**Exercise**
Of the entries below, return only those lines from the line with "Every structure and" to the line with "The first mutant", exactly, both included.

**Input for this task**

===============

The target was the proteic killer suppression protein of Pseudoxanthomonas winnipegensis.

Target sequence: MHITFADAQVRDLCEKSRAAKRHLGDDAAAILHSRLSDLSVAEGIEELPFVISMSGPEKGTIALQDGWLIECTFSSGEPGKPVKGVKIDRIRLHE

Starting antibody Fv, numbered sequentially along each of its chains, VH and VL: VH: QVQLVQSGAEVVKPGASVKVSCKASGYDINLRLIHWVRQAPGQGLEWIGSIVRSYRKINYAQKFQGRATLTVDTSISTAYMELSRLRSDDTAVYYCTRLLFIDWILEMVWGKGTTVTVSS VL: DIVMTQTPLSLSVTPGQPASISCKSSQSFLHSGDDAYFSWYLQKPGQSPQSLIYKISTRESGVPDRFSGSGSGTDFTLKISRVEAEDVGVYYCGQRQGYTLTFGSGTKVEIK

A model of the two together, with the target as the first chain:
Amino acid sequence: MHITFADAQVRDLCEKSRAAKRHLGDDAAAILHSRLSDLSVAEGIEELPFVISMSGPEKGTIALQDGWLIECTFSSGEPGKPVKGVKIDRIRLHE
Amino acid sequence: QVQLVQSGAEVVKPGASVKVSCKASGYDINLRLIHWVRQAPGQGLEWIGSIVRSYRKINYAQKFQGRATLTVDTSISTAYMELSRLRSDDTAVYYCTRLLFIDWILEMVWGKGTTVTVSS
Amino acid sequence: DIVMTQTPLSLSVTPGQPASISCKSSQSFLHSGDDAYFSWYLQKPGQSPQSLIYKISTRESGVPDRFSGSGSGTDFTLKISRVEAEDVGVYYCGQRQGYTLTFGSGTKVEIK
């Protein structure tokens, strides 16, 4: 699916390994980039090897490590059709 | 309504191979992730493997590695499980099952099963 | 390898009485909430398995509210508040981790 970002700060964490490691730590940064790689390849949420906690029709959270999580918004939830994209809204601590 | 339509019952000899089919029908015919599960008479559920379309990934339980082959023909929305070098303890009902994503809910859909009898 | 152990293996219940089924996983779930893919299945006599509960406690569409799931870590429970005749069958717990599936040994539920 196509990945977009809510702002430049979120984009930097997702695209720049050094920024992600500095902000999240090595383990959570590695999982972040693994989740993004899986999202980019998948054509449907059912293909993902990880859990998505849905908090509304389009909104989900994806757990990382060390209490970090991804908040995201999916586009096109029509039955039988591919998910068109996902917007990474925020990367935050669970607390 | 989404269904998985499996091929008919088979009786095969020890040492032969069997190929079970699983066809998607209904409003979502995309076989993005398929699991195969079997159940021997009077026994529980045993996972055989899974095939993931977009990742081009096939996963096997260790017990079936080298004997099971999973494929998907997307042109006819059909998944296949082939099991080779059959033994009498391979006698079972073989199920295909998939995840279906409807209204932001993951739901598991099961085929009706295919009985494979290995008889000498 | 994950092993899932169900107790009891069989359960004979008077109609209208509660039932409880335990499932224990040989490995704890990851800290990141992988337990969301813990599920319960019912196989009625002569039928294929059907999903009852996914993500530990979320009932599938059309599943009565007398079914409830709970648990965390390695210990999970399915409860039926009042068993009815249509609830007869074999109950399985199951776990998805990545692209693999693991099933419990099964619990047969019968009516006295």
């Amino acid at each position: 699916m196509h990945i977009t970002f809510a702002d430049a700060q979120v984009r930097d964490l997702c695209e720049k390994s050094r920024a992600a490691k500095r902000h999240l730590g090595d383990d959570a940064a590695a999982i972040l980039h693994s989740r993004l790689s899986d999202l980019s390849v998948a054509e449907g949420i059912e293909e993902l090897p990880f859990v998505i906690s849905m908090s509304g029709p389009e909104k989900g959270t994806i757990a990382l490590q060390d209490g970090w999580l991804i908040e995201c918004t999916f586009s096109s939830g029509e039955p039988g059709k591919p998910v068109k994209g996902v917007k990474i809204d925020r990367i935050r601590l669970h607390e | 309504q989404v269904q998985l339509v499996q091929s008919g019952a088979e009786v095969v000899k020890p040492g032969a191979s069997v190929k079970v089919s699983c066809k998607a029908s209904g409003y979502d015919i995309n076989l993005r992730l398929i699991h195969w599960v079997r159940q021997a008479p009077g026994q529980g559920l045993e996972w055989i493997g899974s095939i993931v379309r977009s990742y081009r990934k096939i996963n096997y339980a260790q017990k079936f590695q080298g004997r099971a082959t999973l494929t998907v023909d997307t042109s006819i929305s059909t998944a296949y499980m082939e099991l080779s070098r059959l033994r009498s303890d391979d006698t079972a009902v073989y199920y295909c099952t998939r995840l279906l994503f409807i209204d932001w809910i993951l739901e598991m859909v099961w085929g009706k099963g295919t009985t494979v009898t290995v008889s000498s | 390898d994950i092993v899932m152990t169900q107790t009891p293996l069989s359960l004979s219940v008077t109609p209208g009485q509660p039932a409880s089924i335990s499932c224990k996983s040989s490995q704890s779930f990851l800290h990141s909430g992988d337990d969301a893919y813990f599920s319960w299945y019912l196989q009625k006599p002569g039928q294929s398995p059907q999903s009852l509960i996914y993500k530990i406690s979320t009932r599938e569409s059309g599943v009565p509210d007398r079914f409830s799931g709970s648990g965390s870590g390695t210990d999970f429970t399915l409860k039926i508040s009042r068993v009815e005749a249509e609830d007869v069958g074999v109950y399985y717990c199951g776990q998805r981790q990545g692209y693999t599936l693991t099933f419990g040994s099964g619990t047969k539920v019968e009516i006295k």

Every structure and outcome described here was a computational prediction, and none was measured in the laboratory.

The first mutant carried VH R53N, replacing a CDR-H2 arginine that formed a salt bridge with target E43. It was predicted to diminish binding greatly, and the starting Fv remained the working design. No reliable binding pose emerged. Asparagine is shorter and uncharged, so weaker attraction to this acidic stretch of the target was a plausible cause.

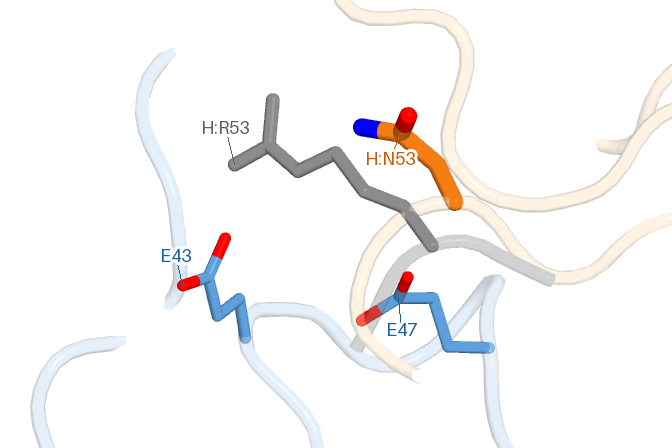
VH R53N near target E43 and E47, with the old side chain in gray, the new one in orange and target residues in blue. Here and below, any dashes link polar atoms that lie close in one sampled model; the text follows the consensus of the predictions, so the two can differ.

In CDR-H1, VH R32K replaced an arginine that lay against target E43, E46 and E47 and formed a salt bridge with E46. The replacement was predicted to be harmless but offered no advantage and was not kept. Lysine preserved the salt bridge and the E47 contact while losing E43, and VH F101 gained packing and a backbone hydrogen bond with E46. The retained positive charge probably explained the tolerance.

===============

**Reply to the exercise**
Every structure and outcome described here was a computational prediction, and none was measured in the laboratory.

The first mutant carried VH R53N, replacing a CDR-H2 arginine that formed a salt bridge with target E43. It was predicted to diminish binding greatly, and the starting Fv remained the working design. No reliable binding pose emerged. Asparagine is shorter and uncharged, so weaker attraction to this acidic stretch of the target was a plausible cause.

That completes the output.